Alondra de la Parra conducts. James Ehnes plays the violin concerto.

(Apparently the following story is false. Please see my post with the corrected history to these misrepresentations of violinist Iso Briselli, or visit the site Iso Briselli and the Barber Violin Concerto; Facts and Fiction.) The story behind the Barber concerto, as some of you may already know, is this: The first two movements were presented to the soloist, Iso Briselli, who declared them too easy for his virtuosic technique, after which Barber wrote the famously difficult third movement, which the soloist declared unplayable and not as musical as the fist two movements. Barber had it premiered by someone else, to the embarrassment of the young Briselli.

Barber Violin Concerto, clarinet part

Barber Violin concerto, clarinet part

I can attest to the difficulty of that third movement.

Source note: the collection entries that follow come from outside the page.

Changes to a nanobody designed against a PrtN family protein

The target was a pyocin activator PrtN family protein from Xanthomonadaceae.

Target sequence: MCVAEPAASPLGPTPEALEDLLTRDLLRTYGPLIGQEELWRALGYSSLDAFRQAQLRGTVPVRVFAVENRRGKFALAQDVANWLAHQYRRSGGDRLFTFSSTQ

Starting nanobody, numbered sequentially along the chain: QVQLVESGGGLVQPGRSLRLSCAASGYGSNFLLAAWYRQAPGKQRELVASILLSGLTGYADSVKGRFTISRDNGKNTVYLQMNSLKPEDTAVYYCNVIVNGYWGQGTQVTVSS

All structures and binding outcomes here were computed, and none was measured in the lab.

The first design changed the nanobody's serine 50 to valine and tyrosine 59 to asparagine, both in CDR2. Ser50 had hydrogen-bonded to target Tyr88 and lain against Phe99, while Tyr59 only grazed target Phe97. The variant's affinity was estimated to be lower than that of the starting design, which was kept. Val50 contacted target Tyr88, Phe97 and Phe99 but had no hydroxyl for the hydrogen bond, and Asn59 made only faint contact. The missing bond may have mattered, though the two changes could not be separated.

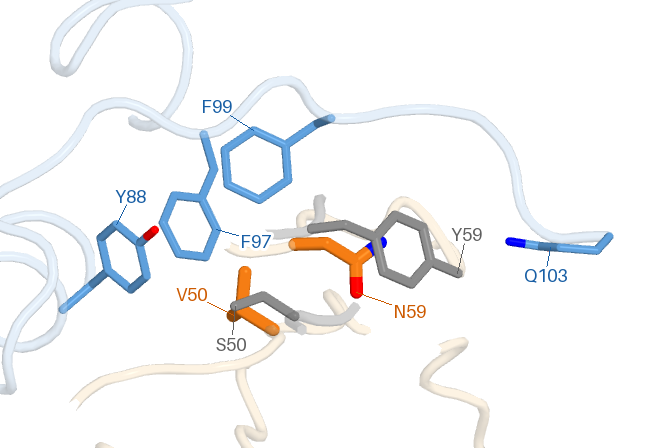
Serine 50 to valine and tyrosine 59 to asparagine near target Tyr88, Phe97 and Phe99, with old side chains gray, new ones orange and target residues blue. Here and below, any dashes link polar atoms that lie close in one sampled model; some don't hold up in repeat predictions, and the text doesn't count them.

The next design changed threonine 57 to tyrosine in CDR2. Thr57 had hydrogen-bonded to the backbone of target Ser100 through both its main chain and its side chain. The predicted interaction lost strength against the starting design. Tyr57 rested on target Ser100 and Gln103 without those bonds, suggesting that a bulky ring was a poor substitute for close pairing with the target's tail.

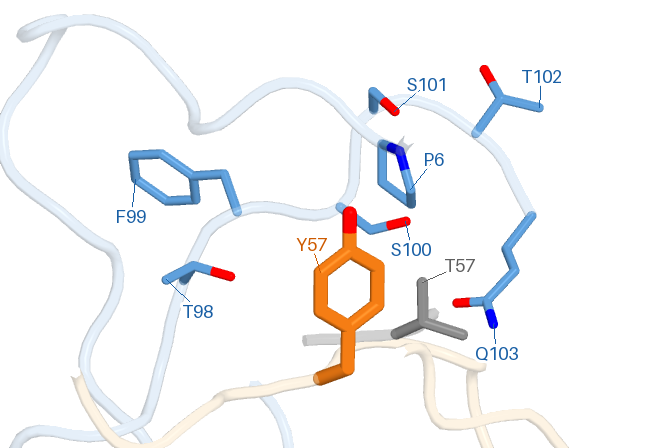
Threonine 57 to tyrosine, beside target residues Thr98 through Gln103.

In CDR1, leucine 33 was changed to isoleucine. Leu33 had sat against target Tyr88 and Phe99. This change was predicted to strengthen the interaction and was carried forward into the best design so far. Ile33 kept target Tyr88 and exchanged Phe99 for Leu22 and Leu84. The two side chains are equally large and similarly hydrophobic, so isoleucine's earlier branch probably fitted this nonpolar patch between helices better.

The photo at right shows the fiendish excerpt from that movement, where the two clarinets play an incredibly tricky and frightening passage at a very fast tempo, half note at 96 according to the part. (as usual, you can enlarge the photo by clicking on it)

Luckily, since both parts have the same notes, we have the choice of switching off playing sections.

But I would rather meet the challenge of playing the whole passage myself. The difficulty is not only the notes, but keeping track of the number of repetitions of the figure, which don't necessarily match up with the rhythms.

Naturally, I tackled it by first playing through it slowly, memorizing (the first rule of learning music) as quickly as possible the notes. I marked in the necessary fingerings, and noted the larger beats of the rhythms.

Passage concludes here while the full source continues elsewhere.